*What is expected*. From the entries that follow, gather each line holding the word "scheme".

+++ Task material +++

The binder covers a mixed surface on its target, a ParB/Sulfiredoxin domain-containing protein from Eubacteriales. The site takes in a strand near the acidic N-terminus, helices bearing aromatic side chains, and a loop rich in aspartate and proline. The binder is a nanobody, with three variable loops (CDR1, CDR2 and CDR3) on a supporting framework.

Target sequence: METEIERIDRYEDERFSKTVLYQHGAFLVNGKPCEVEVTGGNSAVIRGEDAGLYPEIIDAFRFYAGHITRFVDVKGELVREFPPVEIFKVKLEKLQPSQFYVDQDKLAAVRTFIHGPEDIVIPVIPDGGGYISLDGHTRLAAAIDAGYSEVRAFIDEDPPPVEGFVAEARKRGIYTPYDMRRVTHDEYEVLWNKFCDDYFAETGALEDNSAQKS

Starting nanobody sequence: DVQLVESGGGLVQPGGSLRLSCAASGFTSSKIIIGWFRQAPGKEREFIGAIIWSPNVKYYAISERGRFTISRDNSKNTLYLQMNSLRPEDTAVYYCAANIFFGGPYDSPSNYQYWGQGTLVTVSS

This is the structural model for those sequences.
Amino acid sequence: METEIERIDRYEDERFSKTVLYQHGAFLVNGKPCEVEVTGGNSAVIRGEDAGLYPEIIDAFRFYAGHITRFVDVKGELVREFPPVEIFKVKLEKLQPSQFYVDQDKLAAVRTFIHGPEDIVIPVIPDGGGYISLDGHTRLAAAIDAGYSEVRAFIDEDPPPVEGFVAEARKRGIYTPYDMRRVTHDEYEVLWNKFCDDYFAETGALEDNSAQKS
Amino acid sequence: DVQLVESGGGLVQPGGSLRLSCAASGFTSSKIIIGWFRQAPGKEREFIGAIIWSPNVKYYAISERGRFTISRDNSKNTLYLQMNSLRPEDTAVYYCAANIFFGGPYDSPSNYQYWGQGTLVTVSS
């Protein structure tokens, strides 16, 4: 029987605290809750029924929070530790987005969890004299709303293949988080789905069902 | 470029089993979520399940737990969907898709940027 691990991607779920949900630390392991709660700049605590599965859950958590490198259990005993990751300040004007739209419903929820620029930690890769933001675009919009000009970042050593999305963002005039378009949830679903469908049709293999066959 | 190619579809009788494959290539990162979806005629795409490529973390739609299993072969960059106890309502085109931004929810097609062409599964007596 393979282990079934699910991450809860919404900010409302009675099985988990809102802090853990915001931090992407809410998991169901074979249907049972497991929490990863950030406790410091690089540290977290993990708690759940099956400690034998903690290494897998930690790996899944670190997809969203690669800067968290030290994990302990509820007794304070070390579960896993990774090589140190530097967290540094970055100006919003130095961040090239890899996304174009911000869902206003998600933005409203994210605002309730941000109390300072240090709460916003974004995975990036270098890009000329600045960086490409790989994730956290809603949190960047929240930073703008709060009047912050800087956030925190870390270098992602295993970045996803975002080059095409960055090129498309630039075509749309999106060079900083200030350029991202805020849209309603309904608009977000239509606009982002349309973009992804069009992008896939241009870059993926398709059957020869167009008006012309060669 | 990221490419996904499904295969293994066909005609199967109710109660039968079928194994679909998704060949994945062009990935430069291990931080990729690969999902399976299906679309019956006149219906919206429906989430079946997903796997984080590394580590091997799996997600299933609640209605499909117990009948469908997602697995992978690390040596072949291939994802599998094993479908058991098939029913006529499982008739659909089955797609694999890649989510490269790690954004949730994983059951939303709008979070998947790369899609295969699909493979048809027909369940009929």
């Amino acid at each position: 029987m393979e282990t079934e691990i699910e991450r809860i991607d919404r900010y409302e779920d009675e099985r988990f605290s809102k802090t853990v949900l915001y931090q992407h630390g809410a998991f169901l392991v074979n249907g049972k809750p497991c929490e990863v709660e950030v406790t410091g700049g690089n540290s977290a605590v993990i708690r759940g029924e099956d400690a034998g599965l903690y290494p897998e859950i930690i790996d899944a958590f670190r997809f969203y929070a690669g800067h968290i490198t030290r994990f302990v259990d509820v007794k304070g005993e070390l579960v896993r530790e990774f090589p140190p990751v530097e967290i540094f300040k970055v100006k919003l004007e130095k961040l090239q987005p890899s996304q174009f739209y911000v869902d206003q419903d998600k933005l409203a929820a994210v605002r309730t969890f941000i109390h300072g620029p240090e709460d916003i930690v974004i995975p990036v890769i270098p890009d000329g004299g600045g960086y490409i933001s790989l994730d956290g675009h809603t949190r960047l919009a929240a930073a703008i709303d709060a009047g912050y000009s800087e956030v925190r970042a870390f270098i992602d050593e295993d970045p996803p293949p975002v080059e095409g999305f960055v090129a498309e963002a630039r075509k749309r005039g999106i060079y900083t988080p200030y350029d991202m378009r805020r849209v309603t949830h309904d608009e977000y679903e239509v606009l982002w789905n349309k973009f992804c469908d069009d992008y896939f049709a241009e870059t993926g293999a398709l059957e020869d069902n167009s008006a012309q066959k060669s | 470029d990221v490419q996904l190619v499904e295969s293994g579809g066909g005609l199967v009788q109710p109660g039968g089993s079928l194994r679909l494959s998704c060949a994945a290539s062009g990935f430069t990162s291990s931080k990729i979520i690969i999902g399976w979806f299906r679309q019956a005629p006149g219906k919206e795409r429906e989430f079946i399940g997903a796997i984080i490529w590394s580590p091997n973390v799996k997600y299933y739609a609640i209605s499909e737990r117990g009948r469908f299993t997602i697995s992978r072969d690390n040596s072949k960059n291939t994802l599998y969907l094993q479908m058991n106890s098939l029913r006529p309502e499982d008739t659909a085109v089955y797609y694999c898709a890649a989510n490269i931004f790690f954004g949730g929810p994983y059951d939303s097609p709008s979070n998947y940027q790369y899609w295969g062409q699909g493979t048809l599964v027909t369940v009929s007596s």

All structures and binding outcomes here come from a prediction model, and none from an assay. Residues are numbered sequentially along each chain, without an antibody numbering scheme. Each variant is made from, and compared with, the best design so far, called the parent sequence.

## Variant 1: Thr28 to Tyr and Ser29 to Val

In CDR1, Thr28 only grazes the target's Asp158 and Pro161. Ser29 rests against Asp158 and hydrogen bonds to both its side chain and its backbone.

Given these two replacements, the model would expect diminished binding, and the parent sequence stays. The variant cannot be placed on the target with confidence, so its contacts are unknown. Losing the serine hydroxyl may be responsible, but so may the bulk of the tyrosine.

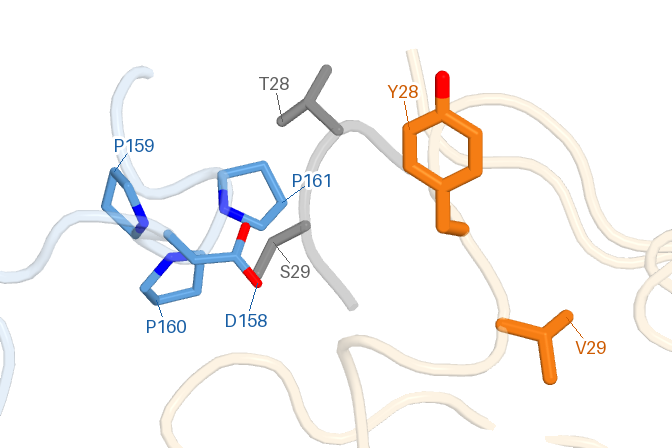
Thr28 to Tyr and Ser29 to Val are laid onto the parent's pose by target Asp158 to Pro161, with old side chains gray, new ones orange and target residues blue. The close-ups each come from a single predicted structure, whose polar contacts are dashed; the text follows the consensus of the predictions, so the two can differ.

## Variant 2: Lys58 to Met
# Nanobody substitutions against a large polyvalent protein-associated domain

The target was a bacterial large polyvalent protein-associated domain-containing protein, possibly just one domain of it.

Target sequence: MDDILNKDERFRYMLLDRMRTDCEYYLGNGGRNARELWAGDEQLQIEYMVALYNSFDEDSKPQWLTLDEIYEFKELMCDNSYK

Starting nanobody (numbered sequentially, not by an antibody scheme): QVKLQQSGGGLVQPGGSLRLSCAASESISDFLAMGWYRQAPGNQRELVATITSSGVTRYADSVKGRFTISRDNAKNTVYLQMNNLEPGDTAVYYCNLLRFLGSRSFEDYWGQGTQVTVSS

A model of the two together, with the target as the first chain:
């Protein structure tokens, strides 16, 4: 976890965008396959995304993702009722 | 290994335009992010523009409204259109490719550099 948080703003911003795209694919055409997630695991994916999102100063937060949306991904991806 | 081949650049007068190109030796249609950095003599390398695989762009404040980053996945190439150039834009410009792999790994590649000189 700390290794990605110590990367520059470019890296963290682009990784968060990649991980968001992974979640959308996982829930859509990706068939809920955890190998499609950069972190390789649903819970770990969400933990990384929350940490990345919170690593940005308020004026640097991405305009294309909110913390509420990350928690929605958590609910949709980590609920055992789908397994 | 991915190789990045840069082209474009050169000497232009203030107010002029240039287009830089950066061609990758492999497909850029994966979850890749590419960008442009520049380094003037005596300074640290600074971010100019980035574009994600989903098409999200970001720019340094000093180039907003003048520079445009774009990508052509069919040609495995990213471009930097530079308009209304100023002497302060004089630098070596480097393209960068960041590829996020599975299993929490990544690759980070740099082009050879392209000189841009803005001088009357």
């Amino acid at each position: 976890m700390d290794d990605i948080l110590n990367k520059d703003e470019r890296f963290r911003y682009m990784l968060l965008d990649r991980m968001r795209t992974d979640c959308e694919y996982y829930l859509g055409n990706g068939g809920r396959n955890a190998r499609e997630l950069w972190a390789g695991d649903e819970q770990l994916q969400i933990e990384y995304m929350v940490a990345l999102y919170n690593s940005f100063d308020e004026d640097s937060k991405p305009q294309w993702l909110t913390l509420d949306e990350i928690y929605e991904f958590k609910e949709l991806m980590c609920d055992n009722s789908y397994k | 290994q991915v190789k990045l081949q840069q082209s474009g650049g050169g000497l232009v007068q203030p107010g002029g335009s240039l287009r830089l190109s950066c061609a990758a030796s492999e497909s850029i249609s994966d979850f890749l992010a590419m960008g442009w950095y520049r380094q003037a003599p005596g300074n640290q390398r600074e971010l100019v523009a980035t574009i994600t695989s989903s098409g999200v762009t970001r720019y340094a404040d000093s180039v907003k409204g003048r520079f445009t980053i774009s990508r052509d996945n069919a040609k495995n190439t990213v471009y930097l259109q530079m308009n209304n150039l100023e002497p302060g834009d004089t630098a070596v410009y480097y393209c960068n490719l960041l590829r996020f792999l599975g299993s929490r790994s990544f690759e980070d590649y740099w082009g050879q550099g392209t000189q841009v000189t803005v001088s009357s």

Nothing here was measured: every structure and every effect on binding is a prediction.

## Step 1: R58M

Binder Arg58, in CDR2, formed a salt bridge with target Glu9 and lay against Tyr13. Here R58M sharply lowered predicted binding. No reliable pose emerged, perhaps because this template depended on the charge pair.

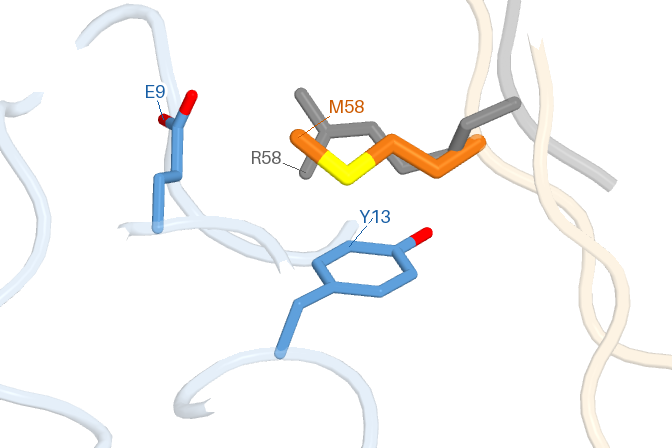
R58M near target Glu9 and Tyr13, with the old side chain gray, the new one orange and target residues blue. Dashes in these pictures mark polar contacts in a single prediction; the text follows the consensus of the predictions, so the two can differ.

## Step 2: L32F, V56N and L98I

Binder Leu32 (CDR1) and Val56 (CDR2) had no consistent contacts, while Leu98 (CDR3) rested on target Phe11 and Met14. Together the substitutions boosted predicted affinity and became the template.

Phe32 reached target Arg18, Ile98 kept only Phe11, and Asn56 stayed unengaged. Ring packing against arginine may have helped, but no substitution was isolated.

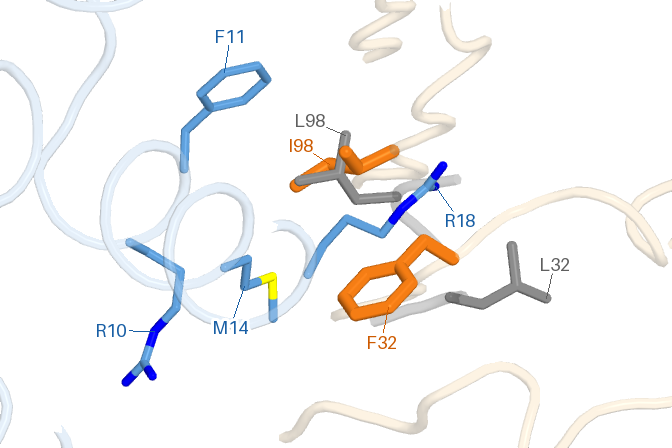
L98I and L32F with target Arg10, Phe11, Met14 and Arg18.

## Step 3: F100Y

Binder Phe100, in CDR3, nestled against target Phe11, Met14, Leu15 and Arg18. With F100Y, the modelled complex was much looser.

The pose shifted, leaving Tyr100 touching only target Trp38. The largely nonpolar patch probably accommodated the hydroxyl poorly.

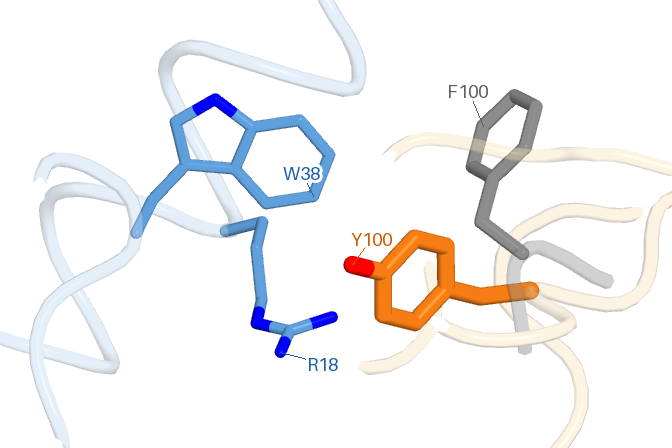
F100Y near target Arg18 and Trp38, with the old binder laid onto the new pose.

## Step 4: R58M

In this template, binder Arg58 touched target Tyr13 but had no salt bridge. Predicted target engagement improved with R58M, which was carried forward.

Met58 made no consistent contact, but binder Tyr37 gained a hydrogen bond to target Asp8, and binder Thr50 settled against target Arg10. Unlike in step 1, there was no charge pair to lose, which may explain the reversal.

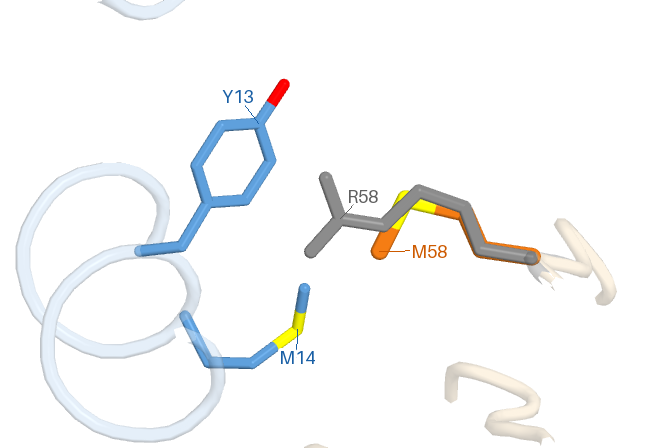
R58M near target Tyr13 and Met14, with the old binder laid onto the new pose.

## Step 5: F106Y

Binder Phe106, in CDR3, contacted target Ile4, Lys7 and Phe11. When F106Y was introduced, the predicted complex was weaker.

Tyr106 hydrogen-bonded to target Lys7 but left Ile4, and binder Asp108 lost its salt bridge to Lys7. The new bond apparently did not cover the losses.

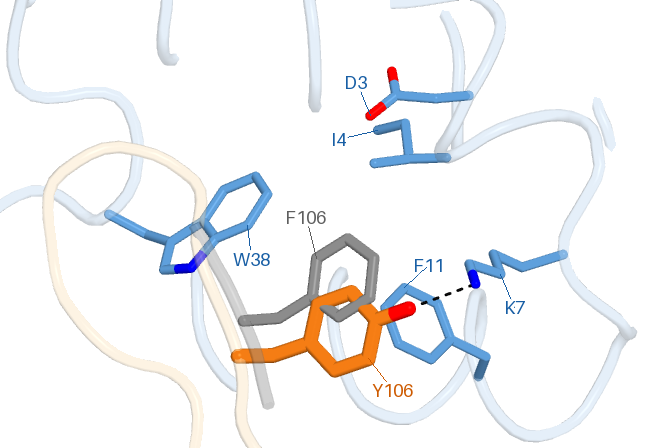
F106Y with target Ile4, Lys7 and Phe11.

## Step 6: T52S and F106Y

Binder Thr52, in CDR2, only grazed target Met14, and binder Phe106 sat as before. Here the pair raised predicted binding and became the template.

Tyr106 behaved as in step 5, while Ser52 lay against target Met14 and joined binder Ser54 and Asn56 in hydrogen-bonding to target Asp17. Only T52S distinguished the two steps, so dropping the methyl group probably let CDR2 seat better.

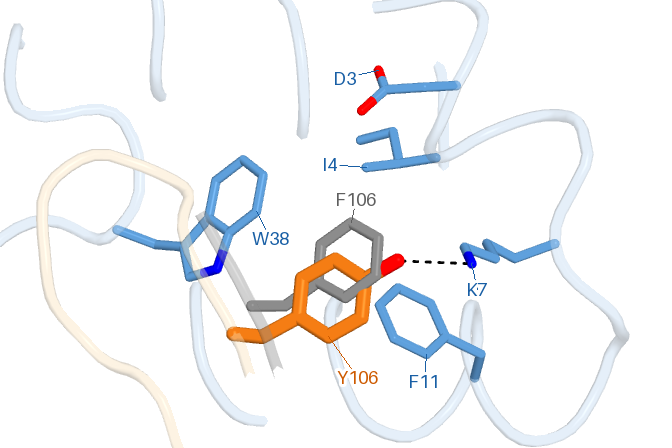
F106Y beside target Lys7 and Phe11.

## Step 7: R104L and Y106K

+++

*Expected answer*.
All structures and binding outcomes here come from a prediction model, and none from an assay. Residues are numbered sequentially along each chain, without an antibody numbering scheme. Each variant is made from, and compared with, the best design so far, called the parent sequence.
Starting nanobody (numbered sequentially, not by an antibody scheme): QVKLQQSGGGLVQPGGSLRLSCAASESISDFLAMGWYRQAPGNQRELVATITSSGVTRYADSVKGRFTISRDNAKNTVYLQMNNLEPGDTAVYYCNLLRFLGSRSFEDYWGQGTQVTVSS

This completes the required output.